- **Your objective**: Search the data below for lines that include the word "design" and state how many there are, nothing else.

- **Given entries**:
--

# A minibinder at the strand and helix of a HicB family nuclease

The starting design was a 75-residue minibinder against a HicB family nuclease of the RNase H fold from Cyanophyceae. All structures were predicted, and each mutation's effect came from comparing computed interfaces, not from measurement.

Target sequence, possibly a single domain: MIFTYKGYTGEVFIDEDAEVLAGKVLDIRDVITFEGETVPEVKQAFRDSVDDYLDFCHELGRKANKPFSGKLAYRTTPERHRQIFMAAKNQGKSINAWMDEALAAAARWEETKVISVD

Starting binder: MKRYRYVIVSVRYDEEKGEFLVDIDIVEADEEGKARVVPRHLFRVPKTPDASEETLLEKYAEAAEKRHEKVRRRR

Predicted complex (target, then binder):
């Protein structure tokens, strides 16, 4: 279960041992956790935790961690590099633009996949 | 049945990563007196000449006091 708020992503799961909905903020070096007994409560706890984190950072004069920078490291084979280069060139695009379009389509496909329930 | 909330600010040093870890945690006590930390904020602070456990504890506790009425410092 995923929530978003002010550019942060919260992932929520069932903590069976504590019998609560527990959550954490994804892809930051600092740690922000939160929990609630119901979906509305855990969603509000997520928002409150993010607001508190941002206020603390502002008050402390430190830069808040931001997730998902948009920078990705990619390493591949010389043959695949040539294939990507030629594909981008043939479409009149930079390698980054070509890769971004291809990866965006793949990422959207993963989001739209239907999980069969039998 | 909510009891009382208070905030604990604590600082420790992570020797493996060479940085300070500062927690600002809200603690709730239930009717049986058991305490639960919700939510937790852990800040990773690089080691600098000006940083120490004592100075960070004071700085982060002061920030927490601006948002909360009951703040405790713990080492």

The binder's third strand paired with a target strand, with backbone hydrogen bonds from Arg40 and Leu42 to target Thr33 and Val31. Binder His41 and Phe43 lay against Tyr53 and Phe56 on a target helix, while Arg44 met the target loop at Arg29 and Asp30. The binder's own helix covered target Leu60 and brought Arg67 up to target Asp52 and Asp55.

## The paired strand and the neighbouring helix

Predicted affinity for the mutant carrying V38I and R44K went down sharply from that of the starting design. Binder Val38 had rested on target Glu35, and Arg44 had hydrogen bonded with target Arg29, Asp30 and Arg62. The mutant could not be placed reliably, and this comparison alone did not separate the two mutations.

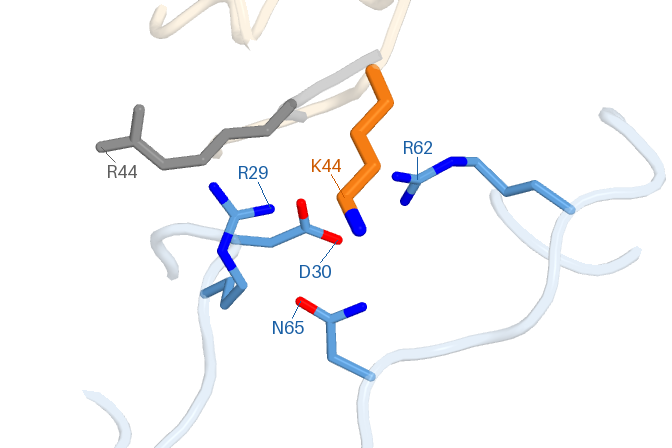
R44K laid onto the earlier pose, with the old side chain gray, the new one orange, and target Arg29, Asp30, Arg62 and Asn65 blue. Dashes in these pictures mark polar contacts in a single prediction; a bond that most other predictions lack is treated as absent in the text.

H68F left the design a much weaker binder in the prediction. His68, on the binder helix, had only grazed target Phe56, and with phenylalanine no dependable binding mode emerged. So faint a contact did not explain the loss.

--

- **Task response**: 3